JO: So that's how you came to be a film and television director?
RA: I was a stuntman for many years. I brought up my family, my
rather considerable family, by doing stunts. And doubling people,
etc. I was very athletic and very good at it. Very much in demand.
Much more so than a director is. That's how you become a director
by the way, in all kinds of ways, that's the way action directors
become directors.
JO: Doing stunts.
RA: A stuntman becomes a coordinator. A stunt coordinator. And
then he becomes a second unit director. I did a lot of Sam Peckinpah's
films. I did the second units. I did a lot of second unit for
Henry Hathaway... but those (jobs) are recently credited. Used
to be, you didn't get credit. You came in, did it, and got the
hell outta there.
JO: Nothing on screen, but you get the paycheck.
RA: Get a nice paycheck. And you built up your pension fund at
the guild, which is all important. If you wanna have some kind
of a dignified retirement.
JO: Is there any film or television work that you're proud of?
RA: Yeah. But that's in prehistoric times. Dobie Gillis. I created
that, and got the writer, who was a great writer, Max Schullman,
to write it, and it was his writing, and I put the whole thing
together. I was young, and I was very ambitious, and I-- and I
did that. That's fifty years ago! I did the whole thing, I produced
and directed it, I wrote, I did everything and then I realized
that I was not cut out for that kind of business. Because it,
you know, it impacted too much on my personal life. I didn't wanna
live like that. It took so much outta me, and I don't have that
much to give. It wasn't worth it. The game was not worth the candle.
JO: I see...
RA: I just saw a film yesterday that is so bad, I mean, not badly
made, that is bad in terms of its concept and in terms of its
execution, but it doesn't matter-- it is so funny, you scream
aloud. Don't take your wife, or anybody high-minded. Don't take
anyone with a serious purpose in life-- Don't take anybody earnest!
JO: Don't take anybody who will take it seriously, in other words?
RA: Who is earnest! Earnest! It's called Jackass.
JO: Jackass the Movie?
RA: It is so funny. It's stupid, it's sophomoric, it's hysterical.

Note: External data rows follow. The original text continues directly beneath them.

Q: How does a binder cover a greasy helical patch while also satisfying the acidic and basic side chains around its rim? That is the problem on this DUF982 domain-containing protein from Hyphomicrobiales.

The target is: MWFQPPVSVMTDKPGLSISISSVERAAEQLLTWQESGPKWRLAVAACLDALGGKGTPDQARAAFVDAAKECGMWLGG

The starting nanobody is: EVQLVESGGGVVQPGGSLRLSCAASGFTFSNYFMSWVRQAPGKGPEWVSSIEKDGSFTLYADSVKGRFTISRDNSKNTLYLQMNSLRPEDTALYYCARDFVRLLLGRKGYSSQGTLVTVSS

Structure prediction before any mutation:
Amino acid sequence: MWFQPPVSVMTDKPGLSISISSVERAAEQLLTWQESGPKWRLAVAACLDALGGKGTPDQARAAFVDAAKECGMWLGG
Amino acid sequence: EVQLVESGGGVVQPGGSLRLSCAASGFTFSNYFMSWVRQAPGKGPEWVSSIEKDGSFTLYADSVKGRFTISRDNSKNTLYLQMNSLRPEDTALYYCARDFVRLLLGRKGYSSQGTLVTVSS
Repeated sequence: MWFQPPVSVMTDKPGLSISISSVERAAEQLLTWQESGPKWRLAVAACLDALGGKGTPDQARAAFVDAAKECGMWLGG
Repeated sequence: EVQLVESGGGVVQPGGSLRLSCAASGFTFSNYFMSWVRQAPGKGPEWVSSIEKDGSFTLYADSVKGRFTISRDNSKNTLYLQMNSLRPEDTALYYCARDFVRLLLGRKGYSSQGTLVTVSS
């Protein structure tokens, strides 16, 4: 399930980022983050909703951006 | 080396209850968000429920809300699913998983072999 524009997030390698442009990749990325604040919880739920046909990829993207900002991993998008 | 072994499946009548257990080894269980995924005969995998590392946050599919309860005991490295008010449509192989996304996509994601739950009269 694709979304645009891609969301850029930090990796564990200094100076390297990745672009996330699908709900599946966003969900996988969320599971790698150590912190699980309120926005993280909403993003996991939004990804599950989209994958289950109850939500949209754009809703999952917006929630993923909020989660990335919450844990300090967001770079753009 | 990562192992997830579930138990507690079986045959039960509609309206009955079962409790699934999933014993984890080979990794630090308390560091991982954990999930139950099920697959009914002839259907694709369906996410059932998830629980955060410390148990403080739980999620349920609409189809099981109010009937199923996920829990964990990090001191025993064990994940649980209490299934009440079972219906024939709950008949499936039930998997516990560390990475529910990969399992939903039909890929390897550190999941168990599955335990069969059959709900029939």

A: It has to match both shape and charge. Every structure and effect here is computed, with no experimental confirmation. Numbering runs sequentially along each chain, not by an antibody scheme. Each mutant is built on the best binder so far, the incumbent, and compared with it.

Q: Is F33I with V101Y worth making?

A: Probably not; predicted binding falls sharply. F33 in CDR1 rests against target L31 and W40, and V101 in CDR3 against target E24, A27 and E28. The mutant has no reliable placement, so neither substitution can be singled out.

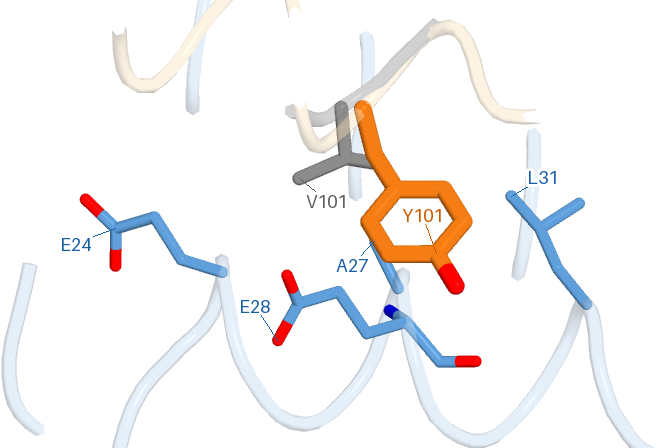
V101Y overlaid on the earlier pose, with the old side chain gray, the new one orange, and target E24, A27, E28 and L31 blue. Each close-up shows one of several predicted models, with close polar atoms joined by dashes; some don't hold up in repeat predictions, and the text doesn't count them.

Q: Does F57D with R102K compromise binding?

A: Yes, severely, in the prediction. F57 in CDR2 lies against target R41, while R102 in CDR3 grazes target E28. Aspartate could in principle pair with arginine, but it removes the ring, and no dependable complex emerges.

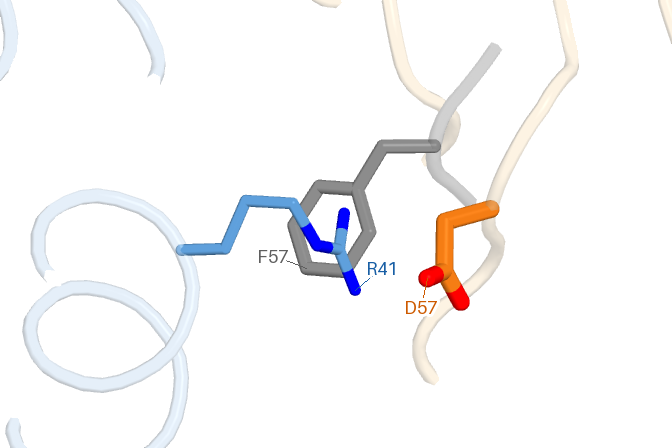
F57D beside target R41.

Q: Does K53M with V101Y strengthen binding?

It's hysterical. You gotta go with a bunch of guys, drink some
beers, and see this picture, and you will laugh!
JO: I have exactly the right sort of friends to go see this movie
with...
RA: If you have that sort of friends, your wife isn't happy with
them. Believe me, she cannot be happy with them, maybe she's stringing
you along and tolerating your desires, but believe me... women--
this is the enemy of women, this is the most misogynistic thing
I've seen in years. But never mind all that, it's terribly bad
taste, horrible, and it's-- you scream aloud, it's so funny! I
haven't laughed that loud in years and years and years.